Segment Start: Data

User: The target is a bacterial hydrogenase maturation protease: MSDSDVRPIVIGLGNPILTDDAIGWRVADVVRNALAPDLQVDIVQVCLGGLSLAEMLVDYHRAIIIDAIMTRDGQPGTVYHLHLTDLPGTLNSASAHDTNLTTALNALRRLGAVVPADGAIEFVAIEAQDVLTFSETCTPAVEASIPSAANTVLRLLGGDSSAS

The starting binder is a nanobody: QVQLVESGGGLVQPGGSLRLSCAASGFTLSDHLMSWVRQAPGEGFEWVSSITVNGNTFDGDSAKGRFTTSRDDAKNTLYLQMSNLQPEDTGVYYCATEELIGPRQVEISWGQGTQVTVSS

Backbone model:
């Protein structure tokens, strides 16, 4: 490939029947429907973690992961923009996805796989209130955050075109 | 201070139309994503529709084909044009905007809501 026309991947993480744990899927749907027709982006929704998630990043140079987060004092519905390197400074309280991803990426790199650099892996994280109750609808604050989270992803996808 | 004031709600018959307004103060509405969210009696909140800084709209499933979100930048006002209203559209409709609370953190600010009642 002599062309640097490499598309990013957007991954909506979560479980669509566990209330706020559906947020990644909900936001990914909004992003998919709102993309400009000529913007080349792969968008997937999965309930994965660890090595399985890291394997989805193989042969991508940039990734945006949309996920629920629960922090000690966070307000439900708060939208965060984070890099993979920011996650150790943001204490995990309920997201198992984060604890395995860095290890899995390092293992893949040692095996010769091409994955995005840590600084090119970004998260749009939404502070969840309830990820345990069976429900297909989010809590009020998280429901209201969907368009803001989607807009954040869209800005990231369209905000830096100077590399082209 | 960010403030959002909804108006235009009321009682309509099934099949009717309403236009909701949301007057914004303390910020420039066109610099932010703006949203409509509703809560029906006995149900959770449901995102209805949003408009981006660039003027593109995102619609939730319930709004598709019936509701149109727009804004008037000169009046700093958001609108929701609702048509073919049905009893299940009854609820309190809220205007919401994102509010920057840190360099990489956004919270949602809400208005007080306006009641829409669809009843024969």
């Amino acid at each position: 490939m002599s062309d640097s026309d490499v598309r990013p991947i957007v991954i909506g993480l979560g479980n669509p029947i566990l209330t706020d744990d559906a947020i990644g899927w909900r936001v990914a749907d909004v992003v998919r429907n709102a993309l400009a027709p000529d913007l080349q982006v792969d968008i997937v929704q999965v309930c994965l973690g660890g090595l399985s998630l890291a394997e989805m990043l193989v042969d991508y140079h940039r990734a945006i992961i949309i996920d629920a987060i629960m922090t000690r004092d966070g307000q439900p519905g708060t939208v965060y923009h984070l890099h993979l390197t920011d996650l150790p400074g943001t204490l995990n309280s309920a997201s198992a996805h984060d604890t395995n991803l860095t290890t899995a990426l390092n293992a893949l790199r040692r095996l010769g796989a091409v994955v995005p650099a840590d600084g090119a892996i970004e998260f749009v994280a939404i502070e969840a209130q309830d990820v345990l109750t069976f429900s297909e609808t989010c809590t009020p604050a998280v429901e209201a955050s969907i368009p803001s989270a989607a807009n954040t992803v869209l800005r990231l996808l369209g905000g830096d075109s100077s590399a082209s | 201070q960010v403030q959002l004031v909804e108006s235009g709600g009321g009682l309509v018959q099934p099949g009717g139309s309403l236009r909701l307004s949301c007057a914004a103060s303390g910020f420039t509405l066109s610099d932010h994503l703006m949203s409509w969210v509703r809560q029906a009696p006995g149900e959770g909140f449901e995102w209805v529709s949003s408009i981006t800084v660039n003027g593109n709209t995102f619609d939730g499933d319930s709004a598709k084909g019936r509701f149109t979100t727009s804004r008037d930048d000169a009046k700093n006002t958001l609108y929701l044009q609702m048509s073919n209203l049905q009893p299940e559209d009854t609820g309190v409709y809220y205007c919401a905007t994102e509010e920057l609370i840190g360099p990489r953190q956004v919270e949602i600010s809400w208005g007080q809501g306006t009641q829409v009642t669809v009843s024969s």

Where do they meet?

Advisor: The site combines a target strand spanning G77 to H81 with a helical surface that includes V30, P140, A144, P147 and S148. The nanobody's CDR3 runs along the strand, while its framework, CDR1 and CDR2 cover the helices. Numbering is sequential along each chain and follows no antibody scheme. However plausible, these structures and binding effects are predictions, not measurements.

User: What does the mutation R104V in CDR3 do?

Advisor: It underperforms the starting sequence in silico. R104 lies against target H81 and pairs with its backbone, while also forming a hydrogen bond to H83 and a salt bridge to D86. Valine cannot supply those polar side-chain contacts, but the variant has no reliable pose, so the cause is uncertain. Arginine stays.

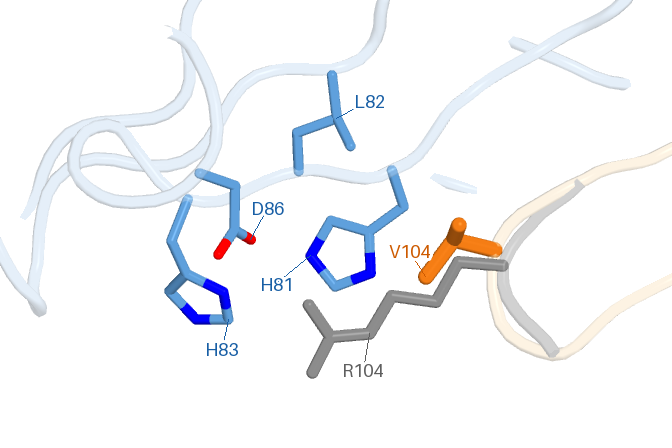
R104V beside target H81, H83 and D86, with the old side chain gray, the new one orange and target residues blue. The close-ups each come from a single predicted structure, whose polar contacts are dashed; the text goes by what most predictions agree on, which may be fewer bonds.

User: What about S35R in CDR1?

Segment End: Data

§ Your goal:
Copy, from the data above, every line where the word "contacts" appears.

§ Answer area:
Advisor: It underperforms the starting sequence in silico. R104 lies against target H81 and pairs with its backbone, while also forming a hydrogen bond to H83 and a salt bridge to D86. Valine cannot supply those polar side-chain contacts, but the variant has no reliable pose, so the cause is uncertain. Arginine stays.
R104V beside target H81, H83 and D86, with the old side chain gray, the new one orange and target residues blue. The close-ups each come from a single predicted structure, whose polar contacts are dashed; the text goes by what most predictions agree on, which may be fewer bonds.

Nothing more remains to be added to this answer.